Which company is this a case study of?
Schneider Electric is a global leader in energy management and industrial automation, headquartered in France. The company provides digital solutions that promote energy efficiency and sustainability for homes, buildings, data centers, infrastructure, and various industries. Especially in recent years, Schneider Electric has integrated the use of AI into its entire technology stack, accelerating improvements in operational performance and energy efficiency.
The challenge they wanted to solve
With the widespread adoption of generative AI, data center power consumption is surging. High-density servers, in particular, which process AI workloads, generate a large amount of heat, making cooling a significant challenge. Traditional cooling systems relied on fixed settings or manual human adjustments, unable to respond in real-time to server load fluctuations or external weather conditions, leading to wasted energy and increased operational costs. Amid growing demands for sustainability, it became urgent to reduce energy consumption and CO2 emissions while maintaining stable data center operations.
How AI was used
Schneider Electric documents real-time thermal visibility through EcoStruxure IT and validated reference designs that include liquid-cooling infrastructure. The public materials do not document a customer deployment in which AI predicts thermal load and controls cooling autonomously without human intervention.
Implementation effects and key takeaways
- ▸DCIM gives operators a continuous view of rack and room thermal conditions.
- ▸It connects design, operations, and optimization information to help teams detect issues earlier.
- ▸The reviewed official sources do not substantiate a 40% operating-cost reduction or fully autonomous control.

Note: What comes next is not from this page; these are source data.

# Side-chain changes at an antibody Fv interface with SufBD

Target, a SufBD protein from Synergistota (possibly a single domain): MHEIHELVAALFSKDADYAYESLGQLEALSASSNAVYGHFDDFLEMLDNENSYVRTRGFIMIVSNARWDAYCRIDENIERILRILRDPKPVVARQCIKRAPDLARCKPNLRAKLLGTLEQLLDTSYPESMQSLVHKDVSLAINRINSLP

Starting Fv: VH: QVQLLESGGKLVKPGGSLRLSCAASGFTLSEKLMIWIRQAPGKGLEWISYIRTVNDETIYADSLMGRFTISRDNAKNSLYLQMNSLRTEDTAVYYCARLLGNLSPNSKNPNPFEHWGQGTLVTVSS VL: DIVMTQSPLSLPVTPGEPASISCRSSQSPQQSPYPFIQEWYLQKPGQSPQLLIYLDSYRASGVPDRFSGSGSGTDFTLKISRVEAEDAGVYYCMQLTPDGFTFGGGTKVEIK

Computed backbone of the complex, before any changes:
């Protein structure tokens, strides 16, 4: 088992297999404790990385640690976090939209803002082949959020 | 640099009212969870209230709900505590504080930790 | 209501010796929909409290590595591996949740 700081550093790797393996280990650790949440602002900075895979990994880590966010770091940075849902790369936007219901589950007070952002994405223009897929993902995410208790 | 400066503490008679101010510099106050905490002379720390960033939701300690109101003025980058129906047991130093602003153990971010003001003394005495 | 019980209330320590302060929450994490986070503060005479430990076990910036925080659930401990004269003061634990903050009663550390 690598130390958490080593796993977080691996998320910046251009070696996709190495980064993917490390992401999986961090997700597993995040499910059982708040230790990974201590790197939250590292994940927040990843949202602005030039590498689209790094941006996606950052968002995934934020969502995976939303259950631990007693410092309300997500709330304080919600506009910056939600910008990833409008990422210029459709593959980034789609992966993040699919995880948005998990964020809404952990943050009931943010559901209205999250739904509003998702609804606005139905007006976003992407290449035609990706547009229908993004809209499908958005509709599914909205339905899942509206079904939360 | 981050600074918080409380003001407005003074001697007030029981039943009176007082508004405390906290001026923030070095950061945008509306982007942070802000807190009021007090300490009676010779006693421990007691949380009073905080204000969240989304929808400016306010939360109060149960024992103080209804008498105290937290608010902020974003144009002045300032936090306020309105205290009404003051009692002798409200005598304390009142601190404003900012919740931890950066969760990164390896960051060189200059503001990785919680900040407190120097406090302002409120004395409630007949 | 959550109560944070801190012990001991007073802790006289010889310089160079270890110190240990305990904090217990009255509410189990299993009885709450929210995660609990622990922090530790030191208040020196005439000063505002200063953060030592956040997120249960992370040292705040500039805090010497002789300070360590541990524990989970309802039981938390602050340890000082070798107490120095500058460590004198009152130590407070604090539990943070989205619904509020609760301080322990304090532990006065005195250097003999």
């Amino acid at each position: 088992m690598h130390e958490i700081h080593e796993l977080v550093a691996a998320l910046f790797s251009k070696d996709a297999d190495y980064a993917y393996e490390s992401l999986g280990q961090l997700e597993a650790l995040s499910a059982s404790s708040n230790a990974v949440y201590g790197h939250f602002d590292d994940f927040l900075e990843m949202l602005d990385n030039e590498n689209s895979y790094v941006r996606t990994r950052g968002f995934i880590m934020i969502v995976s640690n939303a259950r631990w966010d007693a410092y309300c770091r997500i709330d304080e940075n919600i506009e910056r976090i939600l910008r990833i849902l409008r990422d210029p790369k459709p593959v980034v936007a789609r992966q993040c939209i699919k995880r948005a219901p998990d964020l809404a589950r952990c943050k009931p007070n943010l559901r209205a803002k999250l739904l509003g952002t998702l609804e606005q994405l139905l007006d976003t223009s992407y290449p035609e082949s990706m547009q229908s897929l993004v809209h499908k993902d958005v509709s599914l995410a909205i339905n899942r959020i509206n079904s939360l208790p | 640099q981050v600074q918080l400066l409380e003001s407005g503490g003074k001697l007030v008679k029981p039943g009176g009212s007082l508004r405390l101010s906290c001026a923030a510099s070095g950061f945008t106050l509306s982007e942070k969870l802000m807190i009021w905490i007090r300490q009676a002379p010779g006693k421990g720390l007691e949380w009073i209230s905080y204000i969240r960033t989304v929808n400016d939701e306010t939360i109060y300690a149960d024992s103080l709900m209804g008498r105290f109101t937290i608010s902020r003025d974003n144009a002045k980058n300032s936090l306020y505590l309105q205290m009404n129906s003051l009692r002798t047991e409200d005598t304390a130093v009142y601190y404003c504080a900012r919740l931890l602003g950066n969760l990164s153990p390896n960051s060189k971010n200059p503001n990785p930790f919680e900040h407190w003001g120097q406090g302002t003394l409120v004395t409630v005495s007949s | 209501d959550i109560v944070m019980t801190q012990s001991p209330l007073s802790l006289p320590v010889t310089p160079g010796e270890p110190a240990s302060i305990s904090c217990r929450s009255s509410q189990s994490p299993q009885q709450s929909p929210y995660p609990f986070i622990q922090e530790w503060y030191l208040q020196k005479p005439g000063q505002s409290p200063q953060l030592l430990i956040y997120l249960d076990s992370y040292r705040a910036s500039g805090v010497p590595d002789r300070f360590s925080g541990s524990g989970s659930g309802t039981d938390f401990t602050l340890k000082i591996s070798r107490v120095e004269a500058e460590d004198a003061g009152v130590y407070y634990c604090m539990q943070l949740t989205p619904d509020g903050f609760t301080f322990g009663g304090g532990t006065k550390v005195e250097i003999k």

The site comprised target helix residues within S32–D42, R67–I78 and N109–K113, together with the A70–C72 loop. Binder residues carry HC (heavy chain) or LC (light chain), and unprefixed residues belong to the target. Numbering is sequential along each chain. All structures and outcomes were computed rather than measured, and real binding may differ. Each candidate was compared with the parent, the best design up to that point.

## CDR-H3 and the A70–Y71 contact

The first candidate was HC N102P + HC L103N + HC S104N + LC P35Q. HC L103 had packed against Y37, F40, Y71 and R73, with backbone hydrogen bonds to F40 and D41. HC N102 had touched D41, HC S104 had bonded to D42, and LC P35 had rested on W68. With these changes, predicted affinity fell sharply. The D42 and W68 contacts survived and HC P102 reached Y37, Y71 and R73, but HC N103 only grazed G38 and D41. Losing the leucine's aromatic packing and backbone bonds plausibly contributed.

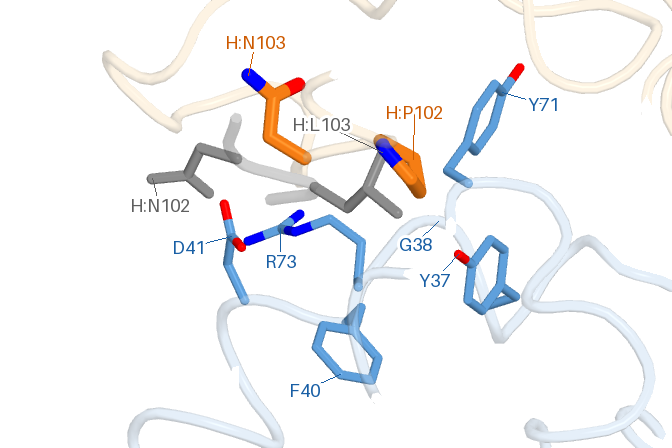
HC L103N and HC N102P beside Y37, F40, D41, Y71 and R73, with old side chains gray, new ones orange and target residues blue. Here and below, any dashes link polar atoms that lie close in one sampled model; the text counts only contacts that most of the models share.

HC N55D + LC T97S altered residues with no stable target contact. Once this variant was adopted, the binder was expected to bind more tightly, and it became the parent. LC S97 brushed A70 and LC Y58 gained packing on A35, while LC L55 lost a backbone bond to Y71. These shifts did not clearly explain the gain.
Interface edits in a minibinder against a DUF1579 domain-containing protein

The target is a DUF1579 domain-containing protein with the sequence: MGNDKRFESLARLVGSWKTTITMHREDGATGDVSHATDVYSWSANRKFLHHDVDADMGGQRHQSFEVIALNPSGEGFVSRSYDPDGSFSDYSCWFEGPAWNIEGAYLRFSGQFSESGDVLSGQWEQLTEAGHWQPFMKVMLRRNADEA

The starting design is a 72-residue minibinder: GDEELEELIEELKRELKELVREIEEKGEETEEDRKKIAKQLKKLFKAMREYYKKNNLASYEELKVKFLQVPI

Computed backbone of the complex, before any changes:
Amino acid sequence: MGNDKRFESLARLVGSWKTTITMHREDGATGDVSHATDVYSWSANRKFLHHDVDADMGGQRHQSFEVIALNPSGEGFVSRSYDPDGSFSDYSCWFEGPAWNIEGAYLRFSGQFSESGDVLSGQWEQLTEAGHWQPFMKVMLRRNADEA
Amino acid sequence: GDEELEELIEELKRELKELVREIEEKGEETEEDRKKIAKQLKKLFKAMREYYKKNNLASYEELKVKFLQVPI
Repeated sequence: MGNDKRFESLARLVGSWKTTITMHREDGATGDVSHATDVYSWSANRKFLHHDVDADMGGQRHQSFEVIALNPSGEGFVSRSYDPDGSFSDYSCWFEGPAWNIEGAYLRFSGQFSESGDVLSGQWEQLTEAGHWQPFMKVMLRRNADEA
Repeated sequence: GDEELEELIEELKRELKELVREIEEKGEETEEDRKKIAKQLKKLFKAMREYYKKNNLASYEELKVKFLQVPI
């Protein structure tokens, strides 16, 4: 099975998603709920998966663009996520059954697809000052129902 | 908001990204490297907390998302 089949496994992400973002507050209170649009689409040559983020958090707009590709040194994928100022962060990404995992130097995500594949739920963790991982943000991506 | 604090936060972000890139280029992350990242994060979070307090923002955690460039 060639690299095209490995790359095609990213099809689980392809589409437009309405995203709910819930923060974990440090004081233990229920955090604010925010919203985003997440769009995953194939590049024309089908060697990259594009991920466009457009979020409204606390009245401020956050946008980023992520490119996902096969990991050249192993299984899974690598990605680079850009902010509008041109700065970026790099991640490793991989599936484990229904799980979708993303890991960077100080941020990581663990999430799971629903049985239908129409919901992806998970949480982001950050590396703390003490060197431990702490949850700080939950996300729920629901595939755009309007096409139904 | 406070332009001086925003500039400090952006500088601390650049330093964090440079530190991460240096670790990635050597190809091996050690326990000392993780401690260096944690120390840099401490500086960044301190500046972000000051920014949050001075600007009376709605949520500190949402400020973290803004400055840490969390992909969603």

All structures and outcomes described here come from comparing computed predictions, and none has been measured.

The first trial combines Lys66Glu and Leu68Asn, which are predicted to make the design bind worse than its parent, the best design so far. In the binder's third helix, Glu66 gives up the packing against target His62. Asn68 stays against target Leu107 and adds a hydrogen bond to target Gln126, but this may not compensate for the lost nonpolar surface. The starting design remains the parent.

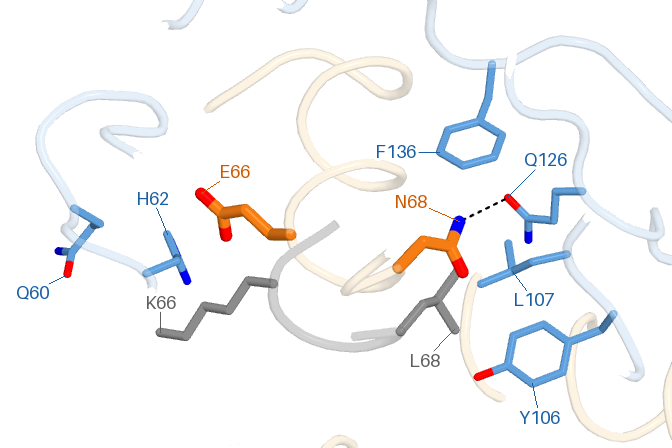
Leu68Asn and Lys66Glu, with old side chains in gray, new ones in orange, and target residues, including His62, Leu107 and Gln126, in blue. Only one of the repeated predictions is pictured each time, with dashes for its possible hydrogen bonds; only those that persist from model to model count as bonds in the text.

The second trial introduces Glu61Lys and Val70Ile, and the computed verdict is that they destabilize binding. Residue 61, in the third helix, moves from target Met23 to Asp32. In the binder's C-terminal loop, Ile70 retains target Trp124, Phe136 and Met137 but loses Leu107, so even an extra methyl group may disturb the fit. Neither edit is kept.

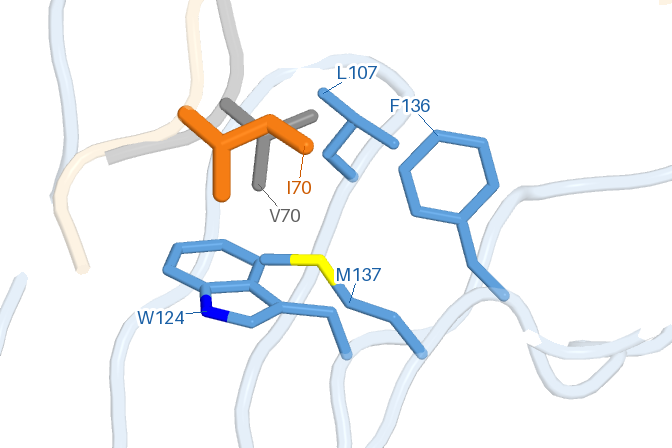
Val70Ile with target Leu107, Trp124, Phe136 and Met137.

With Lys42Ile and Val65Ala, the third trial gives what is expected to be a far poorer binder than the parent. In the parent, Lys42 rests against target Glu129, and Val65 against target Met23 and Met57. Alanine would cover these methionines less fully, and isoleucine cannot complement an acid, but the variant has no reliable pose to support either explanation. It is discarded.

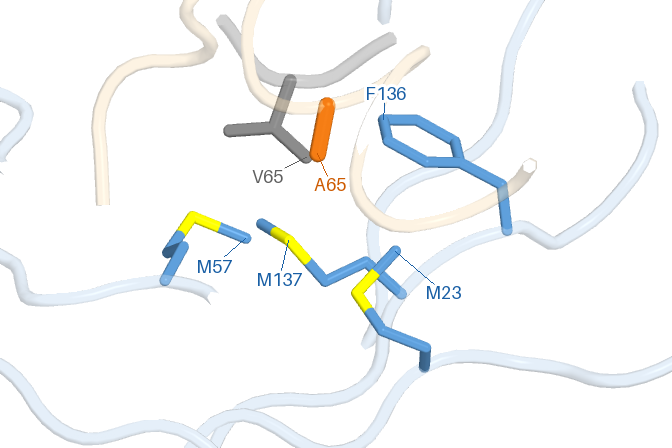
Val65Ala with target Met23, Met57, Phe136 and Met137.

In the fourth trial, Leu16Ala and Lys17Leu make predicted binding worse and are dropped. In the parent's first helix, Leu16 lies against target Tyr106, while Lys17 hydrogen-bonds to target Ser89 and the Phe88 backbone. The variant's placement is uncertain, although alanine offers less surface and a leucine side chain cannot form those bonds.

What Japanese companies can learn
This approach is applicable not only to data centers but also to any building that consumes large amounts of energy, such as manufacturing plants, large commercial facilities, and hospitals. By combining sensor data with AI while utilizing existing equipment, there is potential to significantly improve energy efficiency. Starting small in a specific area or with specific equipment and then expanding the scope while measuring effects would be a realistic option for many Japanese companies.